Currently, visa applicants will need to prove their English proficiency by taking a “Secure English Test” at an approved facility. These will be held in 134 countries and territories, according to data from the Ministry of the Interior.
However, this requires other people from 67 countries abroad to get tested. These countries come with Mali, Niger and more than 20 others in Africa; South American countries, adding Uruguay, Paraguay and Von Ahn’s local Guatemala, and many Caribbean and Pacific islands.
“I set out to come and examine myself in the United States,” Von Ahn told the Observer. “In my country they no longer had those tests, so I had to fly to a neighboring country, El Salvador, which in the past beat the 1990s. a war zone. They charge me $1,000 just to fly there and take the test. It’s ridiculous. “
Von Ahn, one of Silicon Valley’s leading entrepreneurs, launched Duolingo with co-founder Severin Hacker in 2012. By its tenth anniversary this year, the app had been downloaded a billion times worldwide, with 20 million downloads in the UK.
The company is now worth $4 billion, offers categories in more than 40 languages, is about to launch a math app, and already offers Duolingo ABC, an app to help kids learn to read, as well as the Duolingo English test. Check introduced in 2016, and Von Ahn said there was resistance to its adoption until the Covid pandemic hit.

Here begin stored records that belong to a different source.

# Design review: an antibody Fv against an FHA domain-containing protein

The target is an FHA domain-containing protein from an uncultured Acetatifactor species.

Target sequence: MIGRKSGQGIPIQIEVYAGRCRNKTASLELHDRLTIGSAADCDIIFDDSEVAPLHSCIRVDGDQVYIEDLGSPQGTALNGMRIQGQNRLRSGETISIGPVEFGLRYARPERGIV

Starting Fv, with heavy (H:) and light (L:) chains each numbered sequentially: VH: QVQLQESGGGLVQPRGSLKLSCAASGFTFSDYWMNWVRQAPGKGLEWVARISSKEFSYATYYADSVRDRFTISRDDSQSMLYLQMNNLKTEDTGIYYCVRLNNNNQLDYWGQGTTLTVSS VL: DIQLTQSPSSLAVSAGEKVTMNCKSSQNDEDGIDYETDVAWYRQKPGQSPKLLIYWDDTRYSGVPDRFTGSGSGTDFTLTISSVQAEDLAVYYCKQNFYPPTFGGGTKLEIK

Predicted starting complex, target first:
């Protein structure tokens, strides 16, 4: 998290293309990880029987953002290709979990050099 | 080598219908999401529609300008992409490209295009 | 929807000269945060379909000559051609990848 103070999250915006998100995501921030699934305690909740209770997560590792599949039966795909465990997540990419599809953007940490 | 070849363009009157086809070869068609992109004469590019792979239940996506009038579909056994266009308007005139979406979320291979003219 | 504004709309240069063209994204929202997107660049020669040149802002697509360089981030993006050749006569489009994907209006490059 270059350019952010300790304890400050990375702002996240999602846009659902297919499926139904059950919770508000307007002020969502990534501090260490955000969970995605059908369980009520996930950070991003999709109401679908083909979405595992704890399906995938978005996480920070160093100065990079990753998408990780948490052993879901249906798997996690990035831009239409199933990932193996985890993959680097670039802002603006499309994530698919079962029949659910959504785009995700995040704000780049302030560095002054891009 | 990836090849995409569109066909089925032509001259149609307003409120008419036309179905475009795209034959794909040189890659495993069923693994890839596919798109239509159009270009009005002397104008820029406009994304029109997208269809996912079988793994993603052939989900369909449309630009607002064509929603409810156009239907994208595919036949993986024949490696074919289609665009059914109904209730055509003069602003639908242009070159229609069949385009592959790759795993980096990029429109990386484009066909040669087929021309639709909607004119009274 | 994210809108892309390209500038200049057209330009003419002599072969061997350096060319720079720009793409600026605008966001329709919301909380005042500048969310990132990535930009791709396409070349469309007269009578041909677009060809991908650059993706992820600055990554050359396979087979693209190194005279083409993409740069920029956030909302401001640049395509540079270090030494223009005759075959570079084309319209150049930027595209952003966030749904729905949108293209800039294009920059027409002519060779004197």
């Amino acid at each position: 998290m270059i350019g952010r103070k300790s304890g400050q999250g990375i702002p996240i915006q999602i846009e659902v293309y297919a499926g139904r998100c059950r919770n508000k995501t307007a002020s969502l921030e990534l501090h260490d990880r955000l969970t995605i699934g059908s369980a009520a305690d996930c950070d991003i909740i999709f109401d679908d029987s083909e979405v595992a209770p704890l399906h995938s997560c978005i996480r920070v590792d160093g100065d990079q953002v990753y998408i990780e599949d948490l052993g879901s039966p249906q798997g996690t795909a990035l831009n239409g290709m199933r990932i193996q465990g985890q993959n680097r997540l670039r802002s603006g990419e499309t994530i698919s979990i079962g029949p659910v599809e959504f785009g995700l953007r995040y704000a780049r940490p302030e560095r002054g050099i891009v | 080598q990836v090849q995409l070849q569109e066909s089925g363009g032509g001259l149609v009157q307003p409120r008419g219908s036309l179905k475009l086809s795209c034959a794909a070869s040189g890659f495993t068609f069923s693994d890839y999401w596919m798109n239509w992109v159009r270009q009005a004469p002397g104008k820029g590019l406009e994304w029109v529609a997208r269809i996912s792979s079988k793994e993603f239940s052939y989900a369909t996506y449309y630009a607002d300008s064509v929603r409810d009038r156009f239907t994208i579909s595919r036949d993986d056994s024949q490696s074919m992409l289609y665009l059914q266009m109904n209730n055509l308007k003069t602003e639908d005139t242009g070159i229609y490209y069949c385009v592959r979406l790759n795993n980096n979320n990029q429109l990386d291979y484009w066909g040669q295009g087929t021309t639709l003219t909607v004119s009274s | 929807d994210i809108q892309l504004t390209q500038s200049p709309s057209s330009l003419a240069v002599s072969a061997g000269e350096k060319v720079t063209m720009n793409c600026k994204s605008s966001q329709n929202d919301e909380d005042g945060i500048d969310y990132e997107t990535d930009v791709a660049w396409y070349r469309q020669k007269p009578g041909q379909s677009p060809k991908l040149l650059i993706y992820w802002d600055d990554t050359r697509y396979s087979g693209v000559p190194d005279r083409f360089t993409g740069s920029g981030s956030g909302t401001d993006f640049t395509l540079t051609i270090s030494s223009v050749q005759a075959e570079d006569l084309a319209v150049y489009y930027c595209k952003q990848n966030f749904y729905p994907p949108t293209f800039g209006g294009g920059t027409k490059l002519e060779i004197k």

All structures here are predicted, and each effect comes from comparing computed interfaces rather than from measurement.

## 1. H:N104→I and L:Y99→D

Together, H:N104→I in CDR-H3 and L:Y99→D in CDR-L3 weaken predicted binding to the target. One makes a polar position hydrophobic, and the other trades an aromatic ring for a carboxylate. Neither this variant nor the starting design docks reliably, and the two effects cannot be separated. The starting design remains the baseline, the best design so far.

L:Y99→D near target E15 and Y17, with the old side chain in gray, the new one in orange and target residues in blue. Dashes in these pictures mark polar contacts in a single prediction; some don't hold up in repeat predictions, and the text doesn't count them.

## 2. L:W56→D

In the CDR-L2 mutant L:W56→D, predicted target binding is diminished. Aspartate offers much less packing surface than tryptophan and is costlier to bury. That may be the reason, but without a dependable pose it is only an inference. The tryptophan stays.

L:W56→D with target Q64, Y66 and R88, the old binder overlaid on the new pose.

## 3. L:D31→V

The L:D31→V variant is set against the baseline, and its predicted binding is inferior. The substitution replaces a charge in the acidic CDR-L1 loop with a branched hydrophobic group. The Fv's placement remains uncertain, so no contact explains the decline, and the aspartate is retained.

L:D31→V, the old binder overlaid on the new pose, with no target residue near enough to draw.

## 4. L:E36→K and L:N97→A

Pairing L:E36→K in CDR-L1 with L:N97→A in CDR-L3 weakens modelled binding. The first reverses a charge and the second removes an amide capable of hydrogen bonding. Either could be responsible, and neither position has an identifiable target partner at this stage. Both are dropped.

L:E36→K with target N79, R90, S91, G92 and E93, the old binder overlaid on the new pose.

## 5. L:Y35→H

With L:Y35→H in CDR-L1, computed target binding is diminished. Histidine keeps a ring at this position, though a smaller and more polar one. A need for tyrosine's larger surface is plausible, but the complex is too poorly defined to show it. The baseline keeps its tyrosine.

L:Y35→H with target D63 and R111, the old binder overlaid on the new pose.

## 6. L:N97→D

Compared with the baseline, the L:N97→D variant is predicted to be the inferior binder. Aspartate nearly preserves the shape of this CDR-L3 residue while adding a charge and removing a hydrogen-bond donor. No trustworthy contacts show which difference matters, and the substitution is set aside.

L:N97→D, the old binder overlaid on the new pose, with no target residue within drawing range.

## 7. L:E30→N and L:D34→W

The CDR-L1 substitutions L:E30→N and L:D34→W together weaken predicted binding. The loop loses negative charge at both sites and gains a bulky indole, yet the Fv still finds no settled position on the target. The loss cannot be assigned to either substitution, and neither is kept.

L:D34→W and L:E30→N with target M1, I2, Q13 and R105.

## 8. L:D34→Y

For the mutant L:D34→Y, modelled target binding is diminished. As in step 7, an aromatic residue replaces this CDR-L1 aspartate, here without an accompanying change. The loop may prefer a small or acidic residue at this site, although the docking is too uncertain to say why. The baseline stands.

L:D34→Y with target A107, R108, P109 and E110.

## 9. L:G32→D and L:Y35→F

The check is now paid through most U. S. primary colleges. “U. S. government,” he said. ” Harvard, Stanford, MIT. . . and I have 75 universities in the UK that accept the cheque. But we are not yet paid by the British government. “. I think they come to agree that online verification is good.
“We talked to them. I don’t know how temporarily the British government is acting. My delight is that all governments act very slowly. So I don’t know how long it will take, but I think it will be smart for the world. “if it happens
Language tests for visas have been controversial. In February, MPs accused the Home Office of a “shocking miscarriage of justice” after evidence emerged that thousands of foreign academics had been wrongly accused of cheating at UK exam centres. Many scholars have been expelled and some say their lives have been ruined.

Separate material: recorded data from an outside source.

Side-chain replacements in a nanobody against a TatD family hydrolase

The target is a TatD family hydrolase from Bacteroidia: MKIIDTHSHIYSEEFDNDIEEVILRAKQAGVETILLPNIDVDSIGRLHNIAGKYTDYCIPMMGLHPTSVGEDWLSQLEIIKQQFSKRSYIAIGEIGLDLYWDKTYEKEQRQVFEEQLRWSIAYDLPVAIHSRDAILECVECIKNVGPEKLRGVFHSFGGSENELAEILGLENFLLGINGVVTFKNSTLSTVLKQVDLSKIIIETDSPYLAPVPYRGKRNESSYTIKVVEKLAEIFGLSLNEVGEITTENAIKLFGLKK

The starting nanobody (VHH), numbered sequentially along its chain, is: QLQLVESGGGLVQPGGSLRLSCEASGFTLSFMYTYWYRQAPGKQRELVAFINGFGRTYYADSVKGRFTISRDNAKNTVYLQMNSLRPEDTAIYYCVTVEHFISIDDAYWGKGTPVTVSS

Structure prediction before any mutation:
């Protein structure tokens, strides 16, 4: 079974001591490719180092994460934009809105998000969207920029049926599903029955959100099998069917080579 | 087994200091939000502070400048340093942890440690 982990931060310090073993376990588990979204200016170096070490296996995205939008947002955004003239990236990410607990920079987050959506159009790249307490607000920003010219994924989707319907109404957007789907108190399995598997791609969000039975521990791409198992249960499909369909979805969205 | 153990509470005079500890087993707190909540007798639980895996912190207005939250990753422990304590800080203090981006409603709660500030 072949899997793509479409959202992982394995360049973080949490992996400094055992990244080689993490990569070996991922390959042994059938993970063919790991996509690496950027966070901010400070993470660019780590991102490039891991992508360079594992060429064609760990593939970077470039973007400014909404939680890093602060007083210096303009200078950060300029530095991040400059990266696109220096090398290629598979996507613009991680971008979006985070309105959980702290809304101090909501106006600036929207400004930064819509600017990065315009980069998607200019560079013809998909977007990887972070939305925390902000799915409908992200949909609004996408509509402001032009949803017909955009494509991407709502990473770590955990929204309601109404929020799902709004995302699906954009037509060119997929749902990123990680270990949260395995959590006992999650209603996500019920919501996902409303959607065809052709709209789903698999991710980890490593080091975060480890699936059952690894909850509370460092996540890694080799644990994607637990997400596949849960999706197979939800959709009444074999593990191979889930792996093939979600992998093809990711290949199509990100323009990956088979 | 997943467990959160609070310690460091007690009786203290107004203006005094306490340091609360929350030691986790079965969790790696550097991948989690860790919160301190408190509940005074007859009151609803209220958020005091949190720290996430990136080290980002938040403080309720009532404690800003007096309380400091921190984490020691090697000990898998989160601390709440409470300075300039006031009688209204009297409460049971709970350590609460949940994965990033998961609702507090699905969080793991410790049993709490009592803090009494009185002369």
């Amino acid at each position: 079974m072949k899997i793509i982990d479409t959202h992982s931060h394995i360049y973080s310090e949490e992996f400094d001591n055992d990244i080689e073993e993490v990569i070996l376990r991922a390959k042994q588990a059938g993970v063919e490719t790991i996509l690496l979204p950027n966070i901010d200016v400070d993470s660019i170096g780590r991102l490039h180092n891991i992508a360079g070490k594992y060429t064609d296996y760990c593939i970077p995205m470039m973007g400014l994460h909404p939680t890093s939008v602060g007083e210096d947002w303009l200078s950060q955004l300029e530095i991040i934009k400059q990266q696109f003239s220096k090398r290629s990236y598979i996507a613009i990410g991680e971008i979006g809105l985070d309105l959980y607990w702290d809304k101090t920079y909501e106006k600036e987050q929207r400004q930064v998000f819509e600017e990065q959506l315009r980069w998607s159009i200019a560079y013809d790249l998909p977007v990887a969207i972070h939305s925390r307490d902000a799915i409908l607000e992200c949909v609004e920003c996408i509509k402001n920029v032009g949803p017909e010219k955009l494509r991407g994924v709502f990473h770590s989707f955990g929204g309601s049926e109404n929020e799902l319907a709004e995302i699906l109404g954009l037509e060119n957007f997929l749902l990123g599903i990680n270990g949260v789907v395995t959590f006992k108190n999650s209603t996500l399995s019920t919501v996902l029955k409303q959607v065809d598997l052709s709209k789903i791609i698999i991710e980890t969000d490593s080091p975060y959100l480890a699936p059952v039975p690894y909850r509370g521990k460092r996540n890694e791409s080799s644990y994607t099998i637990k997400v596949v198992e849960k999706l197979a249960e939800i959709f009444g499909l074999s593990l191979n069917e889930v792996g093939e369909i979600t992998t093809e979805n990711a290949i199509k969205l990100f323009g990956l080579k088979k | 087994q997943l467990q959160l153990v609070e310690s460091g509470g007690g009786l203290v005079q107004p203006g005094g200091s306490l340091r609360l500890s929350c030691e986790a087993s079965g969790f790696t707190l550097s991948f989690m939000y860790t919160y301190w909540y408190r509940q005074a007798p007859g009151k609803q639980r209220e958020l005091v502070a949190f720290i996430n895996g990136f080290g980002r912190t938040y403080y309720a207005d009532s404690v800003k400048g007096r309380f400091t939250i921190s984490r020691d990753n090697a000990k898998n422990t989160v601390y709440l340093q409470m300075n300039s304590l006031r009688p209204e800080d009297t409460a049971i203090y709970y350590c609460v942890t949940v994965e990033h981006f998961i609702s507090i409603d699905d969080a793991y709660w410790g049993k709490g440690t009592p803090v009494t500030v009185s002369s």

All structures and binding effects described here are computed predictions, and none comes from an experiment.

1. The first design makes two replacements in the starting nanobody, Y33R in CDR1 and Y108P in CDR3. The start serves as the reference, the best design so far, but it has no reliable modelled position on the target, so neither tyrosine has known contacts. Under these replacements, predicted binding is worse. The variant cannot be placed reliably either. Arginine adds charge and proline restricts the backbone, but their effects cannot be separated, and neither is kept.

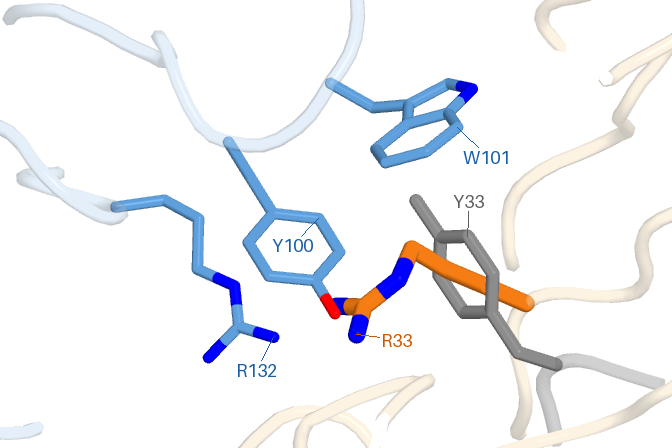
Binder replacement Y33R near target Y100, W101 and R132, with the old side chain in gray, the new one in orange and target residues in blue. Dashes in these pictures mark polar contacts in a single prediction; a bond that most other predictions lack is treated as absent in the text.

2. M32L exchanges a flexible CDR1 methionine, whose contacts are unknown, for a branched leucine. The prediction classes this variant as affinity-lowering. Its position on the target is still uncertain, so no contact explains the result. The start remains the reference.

Von Ahn said online testing is fairer and more secure than testing in physical centers.
Von Ahn said he had sought to make Duolingo a “mission-driven” company that would make language training available to everyone.
“What I’m most proud of is in 2017, when I was informed that Duolingo was being used across Europe through refugees to know the language of the country they were settling in. And the same week, I was informed that Bill Gates on Duolingo. For me, this mix is amazing. This is precisely what we must achieve: everyone has equivalent access to education.
He added that the Duolingo technique has replaced a lot since its launch in 2012. “We did what engineers do. We think “let’s teach the non-unusual maximum word first. “So, we literally train in order of frequency. And very quickly, we found out it wasn’t that wonderful because we were training debris like “the” and “a. “
Today, the company employs “30 to 40 more people with PhDs” in language training and is “much more fun,” he said.
What do he think of the Ministry of Education’s resolution to replace GCSE language learning, which means students will have to memorize 1,700-word lists instead of learning from foreign cultures?
“No, that’s how we did it when we started. When I had no idea how to teach a language 10 years ago, I understand it very similarly. I’ve absolutely replaced my brain on this. You have to know the words, but you have to know the culture. I just learned that in our course we have an entire unit committed to asparagus. In Germany, asparagus matters.